Stored data entries
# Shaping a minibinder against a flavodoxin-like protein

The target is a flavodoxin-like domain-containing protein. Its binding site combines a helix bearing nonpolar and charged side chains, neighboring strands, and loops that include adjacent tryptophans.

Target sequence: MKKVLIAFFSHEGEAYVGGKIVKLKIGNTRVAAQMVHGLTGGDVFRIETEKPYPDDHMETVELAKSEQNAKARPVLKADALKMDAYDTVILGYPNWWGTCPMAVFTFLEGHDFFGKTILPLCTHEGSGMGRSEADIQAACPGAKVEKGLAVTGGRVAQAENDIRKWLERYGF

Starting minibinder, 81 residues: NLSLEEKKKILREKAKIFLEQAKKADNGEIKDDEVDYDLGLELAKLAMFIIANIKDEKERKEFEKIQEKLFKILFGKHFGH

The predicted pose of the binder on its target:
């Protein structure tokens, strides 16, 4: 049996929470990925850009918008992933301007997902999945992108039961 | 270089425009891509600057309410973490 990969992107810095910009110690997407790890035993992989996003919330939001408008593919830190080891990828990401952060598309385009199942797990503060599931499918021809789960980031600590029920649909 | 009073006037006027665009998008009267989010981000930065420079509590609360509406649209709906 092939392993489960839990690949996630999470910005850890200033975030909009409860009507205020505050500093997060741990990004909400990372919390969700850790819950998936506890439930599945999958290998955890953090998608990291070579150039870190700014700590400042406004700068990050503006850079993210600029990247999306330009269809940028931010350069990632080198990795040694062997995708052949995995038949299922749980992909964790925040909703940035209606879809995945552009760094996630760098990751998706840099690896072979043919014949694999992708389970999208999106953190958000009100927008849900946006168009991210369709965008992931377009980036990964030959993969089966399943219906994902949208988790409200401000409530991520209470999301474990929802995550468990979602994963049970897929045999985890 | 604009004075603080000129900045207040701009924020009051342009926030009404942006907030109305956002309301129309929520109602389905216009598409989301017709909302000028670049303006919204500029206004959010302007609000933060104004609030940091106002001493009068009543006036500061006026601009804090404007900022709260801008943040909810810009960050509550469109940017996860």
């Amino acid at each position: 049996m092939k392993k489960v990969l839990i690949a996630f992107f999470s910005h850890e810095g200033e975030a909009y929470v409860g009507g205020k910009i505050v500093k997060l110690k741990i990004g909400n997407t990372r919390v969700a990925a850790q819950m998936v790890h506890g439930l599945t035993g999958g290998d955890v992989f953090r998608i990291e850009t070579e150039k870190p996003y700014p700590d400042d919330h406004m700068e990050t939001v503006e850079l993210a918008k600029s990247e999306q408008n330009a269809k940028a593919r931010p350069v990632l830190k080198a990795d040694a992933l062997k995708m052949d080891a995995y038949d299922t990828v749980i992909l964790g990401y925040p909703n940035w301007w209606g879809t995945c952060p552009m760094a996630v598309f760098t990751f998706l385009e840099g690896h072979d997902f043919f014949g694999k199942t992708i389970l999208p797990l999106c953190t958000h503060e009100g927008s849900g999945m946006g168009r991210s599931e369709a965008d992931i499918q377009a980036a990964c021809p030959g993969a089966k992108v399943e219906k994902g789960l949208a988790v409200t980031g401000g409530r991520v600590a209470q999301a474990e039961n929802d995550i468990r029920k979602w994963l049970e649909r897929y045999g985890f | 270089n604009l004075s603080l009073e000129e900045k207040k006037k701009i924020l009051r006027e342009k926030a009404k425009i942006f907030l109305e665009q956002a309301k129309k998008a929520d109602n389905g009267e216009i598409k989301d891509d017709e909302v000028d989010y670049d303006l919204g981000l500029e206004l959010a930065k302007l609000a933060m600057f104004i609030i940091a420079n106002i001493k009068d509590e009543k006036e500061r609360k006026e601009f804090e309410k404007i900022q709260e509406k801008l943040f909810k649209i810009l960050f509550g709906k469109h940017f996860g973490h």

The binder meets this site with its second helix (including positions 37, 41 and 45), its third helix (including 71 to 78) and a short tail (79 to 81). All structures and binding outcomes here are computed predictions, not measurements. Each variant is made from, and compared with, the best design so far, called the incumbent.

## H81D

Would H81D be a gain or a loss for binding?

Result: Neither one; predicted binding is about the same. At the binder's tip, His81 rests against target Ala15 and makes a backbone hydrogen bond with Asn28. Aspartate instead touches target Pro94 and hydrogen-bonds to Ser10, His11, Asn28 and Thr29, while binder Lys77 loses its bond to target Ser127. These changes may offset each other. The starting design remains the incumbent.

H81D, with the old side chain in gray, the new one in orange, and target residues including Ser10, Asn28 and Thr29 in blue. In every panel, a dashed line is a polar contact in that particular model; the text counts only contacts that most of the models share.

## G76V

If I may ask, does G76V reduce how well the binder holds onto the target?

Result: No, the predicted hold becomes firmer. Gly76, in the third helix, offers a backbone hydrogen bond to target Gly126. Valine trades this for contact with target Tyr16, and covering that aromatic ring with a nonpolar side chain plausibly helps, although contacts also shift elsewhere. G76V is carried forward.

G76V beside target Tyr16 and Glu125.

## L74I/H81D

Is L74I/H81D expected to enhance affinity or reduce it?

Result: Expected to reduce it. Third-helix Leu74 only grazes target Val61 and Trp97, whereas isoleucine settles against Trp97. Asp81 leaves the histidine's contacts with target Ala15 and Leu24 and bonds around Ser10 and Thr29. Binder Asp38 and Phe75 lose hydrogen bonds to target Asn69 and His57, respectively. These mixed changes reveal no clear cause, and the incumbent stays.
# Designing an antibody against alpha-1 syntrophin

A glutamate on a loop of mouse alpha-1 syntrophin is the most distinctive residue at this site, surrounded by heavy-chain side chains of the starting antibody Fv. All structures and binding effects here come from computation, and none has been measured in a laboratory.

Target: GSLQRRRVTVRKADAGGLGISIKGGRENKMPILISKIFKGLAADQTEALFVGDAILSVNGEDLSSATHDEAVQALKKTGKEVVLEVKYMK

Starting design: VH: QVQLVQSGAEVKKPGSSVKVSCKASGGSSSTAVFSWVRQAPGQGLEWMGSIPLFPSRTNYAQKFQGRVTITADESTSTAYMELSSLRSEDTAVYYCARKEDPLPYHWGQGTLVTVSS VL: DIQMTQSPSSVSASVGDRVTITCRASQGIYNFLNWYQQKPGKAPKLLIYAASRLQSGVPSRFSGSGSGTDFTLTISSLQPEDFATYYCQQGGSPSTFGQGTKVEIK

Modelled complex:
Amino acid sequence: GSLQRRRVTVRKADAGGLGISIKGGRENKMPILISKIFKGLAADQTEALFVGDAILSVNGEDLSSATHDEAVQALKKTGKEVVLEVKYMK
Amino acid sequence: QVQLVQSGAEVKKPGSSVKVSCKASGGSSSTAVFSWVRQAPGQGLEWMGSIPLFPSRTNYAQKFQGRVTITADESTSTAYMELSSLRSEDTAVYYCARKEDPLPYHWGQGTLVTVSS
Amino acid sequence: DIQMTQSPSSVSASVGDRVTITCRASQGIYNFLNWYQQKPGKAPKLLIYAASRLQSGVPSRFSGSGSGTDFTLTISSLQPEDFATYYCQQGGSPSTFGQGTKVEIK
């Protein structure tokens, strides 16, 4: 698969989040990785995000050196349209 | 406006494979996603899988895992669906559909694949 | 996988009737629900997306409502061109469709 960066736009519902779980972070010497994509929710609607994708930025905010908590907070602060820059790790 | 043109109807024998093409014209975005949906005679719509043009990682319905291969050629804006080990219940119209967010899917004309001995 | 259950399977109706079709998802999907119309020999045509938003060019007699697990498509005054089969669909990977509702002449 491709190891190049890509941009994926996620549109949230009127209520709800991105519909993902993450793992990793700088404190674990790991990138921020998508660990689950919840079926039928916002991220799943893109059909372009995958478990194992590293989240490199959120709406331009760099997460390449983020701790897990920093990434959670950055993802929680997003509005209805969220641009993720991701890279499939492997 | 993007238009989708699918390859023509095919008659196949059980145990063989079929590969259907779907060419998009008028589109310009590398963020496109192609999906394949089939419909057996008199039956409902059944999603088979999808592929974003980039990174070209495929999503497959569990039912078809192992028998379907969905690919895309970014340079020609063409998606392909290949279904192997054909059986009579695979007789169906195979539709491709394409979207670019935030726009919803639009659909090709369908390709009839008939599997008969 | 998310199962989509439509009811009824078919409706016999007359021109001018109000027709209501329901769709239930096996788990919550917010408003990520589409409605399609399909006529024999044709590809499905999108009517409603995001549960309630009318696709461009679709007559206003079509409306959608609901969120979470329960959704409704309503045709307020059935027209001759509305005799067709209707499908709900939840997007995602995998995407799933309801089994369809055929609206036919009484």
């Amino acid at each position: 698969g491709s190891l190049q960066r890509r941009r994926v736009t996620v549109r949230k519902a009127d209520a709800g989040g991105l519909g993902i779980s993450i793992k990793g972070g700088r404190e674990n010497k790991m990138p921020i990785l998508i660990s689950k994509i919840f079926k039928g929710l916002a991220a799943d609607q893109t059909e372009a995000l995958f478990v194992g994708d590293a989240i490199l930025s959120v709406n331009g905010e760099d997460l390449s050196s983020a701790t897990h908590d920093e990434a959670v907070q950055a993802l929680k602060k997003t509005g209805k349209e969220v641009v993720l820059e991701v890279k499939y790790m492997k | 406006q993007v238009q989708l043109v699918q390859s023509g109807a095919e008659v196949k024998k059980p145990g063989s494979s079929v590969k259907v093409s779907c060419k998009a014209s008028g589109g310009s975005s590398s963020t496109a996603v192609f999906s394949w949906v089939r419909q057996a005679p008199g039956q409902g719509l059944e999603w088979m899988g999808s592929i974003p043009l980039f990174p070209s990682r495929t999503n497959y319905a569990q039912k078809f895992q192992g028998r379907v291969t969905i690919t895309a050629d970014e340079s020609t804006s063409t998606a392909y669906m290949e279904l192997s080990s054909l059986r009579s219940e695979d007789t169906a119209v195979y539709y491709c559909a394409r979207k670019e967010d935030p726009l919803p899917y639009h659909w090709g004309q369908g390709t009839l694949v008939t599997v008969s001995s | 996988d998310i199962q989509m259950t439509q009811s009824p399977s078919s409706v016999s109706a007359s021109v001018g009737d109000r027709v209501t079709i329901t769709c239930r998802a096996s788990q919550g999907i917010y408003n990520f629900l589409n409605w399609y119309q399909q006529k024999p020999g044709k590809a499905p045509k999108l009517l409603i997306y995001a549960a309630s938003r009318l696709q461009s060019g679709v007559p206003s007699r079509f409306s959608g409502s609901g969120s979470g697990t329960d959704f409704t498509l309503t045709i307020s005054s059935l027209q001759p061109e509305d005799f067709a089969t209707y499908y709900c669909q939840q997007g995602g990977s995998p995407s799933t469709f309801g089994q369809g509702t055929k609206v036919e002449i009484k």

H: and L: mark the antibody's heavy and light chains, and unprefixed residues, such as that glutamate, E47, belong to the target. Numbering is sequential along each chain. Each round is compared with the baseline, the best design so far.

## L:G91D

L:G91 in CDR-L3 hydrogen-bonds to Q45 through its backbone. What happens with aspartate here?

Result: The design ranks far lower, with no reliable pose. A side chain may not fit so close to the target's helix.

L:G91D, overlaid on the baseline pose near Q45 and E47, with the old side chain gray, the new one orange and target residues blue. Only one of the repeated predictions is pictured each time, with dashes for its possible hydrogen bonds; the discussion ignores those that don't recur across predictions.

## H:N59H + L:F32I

- YOUR INSTRUCTIONS: Give back the lines of the data exactly as they are written, from the first line through the line containing "The target is".

- EXERCISE SOLUTION:
# Shaping a minibinder against a flavodoxin-like protein

The target is a flavodoxin-like domain-containing protein. Its binding site combines a helix bearing nonpolar and charged side chains, neighboring strands, and loops that include adjacent tryptophans.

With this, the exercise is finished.